Work to complete
Every entry below needs to be printed again exactly, with its pictures left out.

Record set
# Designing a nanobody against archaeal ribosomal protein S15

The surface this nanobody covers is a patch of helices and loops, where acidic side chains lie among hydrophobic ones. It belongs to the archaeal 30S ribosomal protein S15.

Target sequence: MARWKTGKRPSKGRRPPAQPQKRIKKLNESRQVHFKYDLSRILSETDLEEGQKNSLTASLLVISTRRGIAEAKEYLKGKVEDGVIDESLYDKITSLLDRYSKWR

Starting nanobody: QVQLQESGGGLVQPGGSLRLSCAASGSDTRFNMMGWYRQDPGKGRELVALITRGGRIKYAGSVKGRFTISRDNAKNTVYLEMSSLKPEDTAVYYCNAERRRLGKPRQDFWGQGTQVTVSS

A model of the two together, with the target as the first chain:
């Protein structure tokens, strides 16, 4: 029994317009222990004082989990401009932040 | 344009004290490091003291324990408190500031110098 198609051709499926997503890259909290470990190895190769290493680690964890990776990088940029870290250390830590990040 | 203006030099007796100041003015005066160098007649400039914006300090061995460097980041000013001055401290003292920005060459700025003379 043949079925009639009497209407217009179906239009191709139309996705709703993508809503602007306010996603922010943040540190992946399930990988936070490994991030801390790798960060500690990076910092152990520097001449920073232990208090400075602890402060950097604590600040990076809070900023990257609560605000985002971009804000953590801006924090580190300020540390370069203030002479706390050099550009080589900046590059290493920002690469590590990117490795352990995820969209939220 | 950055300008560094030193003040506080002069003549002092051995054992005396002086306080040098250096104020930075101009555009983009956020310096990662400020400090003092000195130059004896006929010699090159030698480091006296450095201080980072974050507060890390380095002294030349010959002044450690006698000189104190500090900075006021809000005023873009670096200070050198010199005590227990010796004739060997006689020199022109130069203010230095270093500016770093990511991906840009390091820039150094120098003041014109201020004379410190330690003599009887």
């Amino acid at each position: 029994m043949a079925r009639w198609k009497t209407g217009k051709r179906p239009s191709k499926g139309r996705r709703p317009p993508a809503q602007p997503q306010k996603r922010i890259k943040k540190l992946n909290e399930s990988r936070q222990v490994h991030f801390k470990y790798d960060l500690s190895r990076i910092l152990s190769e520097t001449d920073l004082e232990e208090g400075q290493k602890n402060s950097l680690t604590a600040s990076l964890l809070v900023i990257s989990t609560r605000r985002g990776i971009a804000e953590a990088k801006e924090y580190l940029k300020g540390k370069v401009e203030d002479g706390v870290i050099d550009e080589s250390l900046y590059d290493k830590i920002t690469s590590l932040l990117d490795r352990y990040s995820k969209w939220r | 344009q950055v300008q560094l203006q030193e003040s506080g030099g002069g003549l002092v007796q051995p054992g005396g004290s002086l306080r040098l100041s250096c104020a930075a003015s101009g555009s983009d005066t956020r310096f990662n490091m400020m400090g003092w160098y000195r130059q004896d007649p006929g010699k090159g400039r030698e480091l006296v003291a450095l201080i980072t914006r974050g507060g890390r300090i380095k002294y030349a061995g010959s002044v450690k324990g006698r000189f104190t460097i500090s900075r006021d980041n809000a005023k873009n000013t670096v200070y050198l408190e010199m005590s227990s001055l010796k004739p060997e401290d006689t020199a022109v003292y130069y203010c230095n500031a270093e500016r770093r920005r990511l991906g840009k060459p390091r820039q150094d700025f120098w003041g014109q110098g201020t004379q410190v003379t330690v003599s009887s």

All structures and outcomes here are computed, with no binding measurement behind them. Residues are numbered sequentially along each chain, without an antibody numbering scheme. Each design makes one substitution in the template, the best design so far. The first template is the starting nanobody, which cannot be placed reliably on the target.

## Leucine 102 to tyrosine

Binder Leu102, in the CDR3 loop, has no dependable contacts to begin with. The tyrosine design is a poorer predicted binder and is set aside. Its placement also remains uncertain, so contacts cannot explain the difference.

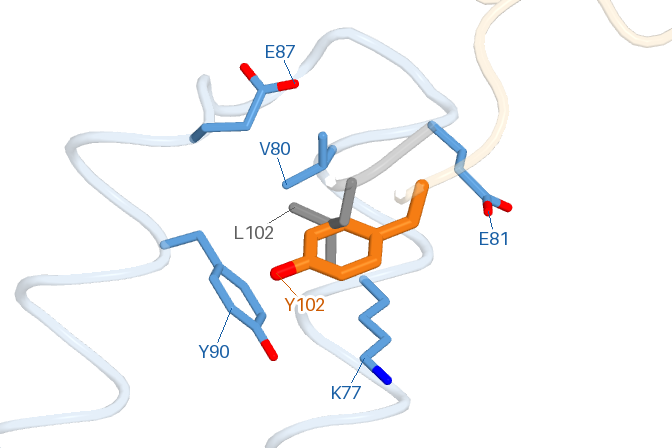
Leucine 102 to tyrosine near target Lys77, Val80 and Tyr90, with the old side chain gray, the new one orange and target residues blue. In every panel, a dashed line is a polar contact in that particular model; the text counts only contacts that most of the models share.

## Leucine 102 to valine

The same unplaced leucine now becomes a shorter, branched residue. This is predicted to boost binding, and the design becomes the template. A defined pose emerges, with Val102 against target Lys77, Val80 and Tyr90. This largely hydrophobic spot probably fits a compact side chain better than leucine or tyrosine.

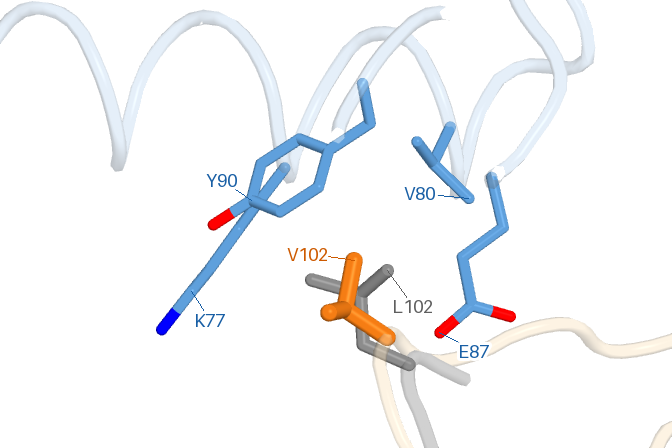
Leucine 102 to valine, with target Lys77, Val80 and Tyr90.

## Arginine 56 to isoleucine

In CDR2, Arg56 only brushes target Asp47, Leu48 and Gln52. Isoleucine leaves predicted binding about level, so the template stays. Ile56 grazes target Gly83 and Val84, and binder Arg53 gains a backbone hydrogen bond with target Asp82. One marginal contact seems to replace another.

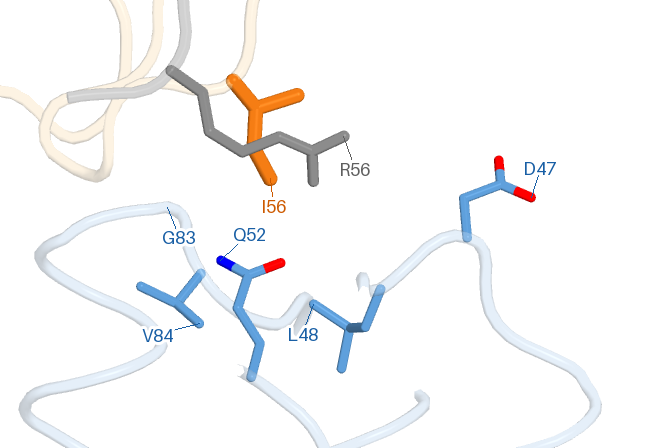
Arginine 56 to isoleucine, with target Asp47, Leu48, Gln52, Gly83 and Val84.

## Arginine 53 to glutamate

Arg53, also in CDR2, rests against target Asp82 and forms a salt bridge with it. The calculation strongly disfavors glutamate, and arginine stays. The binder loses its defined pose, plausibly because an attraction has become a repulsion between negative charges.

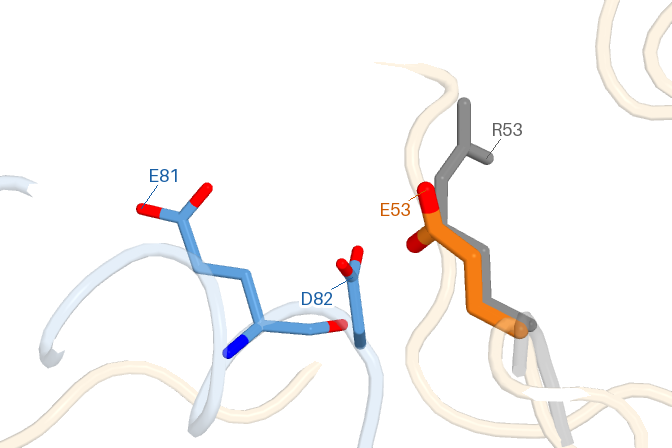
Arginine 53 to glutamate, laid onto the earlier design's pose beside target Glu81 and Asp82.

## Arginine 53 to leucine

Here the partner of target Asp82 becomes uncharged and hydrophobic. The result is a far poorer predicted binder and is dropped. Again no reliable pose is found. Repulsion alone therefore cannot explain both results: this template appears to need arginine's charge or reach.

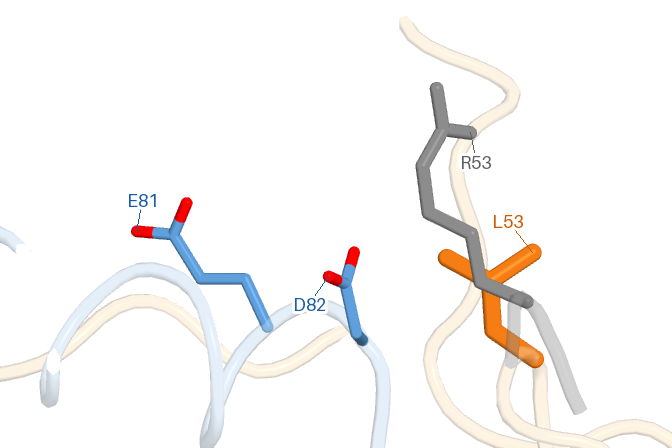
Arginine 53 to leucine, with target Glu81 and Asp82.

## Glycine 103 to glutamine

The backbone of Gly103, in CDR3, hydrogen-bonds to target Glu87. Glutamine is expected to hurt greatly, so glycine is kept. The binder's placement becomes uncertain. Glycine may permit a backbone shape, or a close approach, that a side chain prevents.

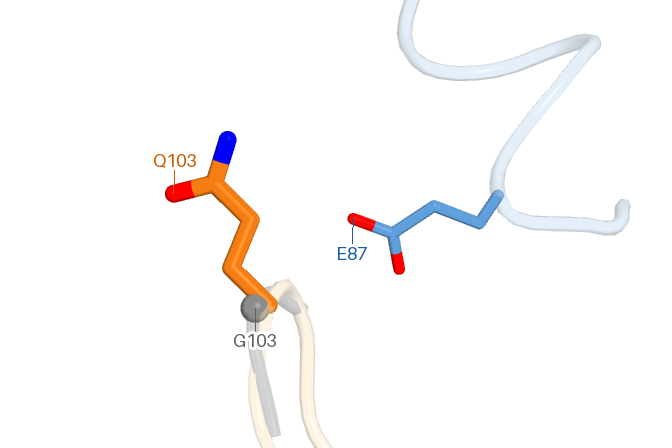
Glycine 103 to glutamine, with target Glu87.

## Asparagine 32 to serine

Response
# Designing a nanobody against archaeal ribosomal protein S15

The surface this nanobody covers is a patch of helices and loops, where acidic side chains lie among hydrophobic ones. It belongs to the archaeal 30S ribosomal protein S15.

Target sequence: MARWKTGKRPSKGRRPPAQPQKRIKKLNESRQVHFKYDLSRILSETDLEEGQKNSLTASLLVISTRRGIAEAKEYLKGKVEDGVIDESLYDKITSLLDRYSKWR

Starting nanobody: QVQLQESGGGLVQPGGSLRLSCAASGSDTRFNMMGWYRQDPGKGRELVALITRGGRIKYAGSVKGRFTISRDNAKNTVYLEMSSLKPEDTAVYYCNAERRRLGKPRQDFWGQGTQVTVSS

A model of the two together, with the target as the first chain:
């Protein structure tokens, strides 16, 4: 029994317009222990004082989990401009932040 | 344009004290490091003291324990408190500031110098 198609051709499926997503890259909290470990190895190769290493680690964890990776990088940029870290250390830590990040 | 203006030099007796100041003015005066160098007649400039914006300090061995460097980041000013001055401290003292920005060459700025003379 043949079925009639009497209407217009179906239009191709139309996705709703993508809503602007306010996603922010943040540190992946399930990988936070490994991030801390790798960060500690990076910092152990520097001449920073232990208090400075602890402060950097604590600040990076809070900023990257609560605000985002971009804000953590801006924090580190300020540390370069203030002479706390050099550009080589900046590059290493920002690469590590990117490795352990995820969209939220 | 950055300008560094030193003040506080002069003549002092051995054992005396002086306080040098250096104020930075101009555009983009956020310096990662400020400090003092000195130059004896006929010699090159030698480091006296450095201080980072974050507060890390380095002294030349010959002044450690006698000189104190500090900075006021809000005023873009670096200070050198010199005590227990010796004739060997006689020199022109130069203010230095270093500016770093990511991906840009390091820039150094120098003041014109201020004379410190330690003599009887």
């Amino acid at each position: 029994m043949a079925r009639w198609k009497t209407g217009k051709r179906p239009s191709k499926g139309r996705r709703p317009p993508a809503q602007p997503q306010k996603r922010i890259k943040k540190l992946n909290e399930s990988r936070q222990v490994h991030f801390k470990y790798d960060l500690s190895r990076i910092l152990s190769e520097t001449d920073l004082e232990e208090g400075q290493k602890n402060s950097l680690t604590a600040s990076l964890l809070v900023i990257s989990t609560r605000r985002g990776i971009a804000e953590a990088k801006e924090y580190l940029k300020g540390k370069v401009e203030d002479g706390v870290i050099d550009e080589s250390l900046y590059d290493k830590i920002t690469s590590l932040l990117d490795r352990y990040s995820k969209w939220r | 344009q950055v300008q560094l203006q030193e003040s506080g030099g002069g003549l002092v007796q051995p054992g005396g004290s002086l306080r040098l100041s250096c104020a930075a003015s101009g555009s983009d005066t956020r310096f990662n490091m400020m400090g003092w160098y000195r130059q004896d007649p006929g010699k090159g400039r030698e480091l006296v003291a450095l201080i980072t914006r974050g507060g890390r300090i380095k002294y030349a061995g010959s002044v450690k324990g006698r000189f104190t460097i500090s900075r006021d980041n809000a005023k873009n000013t670096v200070y050198l408190e010199m005590s227990s001055l010796k004739p060997e401290d006689t020199a022109v003292y130069y203010c230095n500031a270093e500016r770093r920005r990511l991906g840009k060459p390091r820039q150094d700025f120098w003041g014109q110098g201020t004379q410190v003379t330690v003599s009887s």

All structures and outcomes here are computed, with no binding measurement behind them. Residues are numbered sequentially along each chain, without an antibody numbering scheme. Each design makes one substitution in the template, the best design so far. The first template is the starting nanobody, which cannot be placed reliably on the target.

## Leucine 102 to tyrosine

Binder Leu102, in the CDR3 loop, has no dependable contacts to begin with. The tyrosine design is a poorer predicted binder and is set aside. Its placement also remains uncertain, so contacts cannot explain the difference.

Leucine 102 to tyrosine near target Lys77, Val80 and Tyr90, with the old side chain gray, the new one orange and target residues blue. In every panel, a dashed line is a polar contact in that particular model; the text counts only contacts that most of the models share.

## Leucine 102 to valine

The same unplaced leucine now becomes a shorter, branched residue. This is predicted to boost binding, and the design becomes the template. A defined pose emerges, with Val102 against target Lys77, Val80 and Tyr90. This largely hydrophobic spot probably fits a compact side chain better than leucine or tyrosine.

Leucine 102 to valine, with target Lys77, Val80 and Tyr90.

## Arginine 56 to isoleucine

In CDR2, Arg56 only brushes target Asp47, Leu48 and Gln52. Isoleucine leaves predicted binding about level, so the template stays. Ile56 grazes target Gly83 and Val84, and binder Arg53 gains a backbone hydrogen bond with target Asp82. One marginal contact seems to replace another.

Arginine 56 to isoleucine, with target Asp47, Leu48, Gln52, Gly83 and Val84.

## Arginine 53 to glutamate

Arg53, also in CDR2, rests against target Asp82 and forms a salt bridge with it. The calculation strongly disfavors glutamate, and arginine stays. The binder loses its defined pose, plausibly because an attraction has become a repulsion between negative charges.

Arginine 53 to glutamate, laid onto the earlier design's pose beside target Glu81 and Asp82.

## Arginine 53 to leucine

Here the partner of target Asp82 becomes uncharged and hydrophobic. The result is a far poorer predicted binder and is dropped. Again no reliable pose is found. Repulsion alone therefore cannot explain both results: this template appears to need arginine's charge or reach.

Arginine 53 to leucine, with target Glu81 and Asp82.

## Glycine 103 to glutamine

The backbone of Gly103, in CDR3, hydrogen-bonds to target Glu87. Glutamine is expected to hurt greatly, so glycine is kept. The binder's placement becomes uncertain. Glycine may permit a backbone shape, or a close approach, that a side chain prevents.

Glycine 103 to glutamine, with target Glu87.

## Asparagine 32 to serine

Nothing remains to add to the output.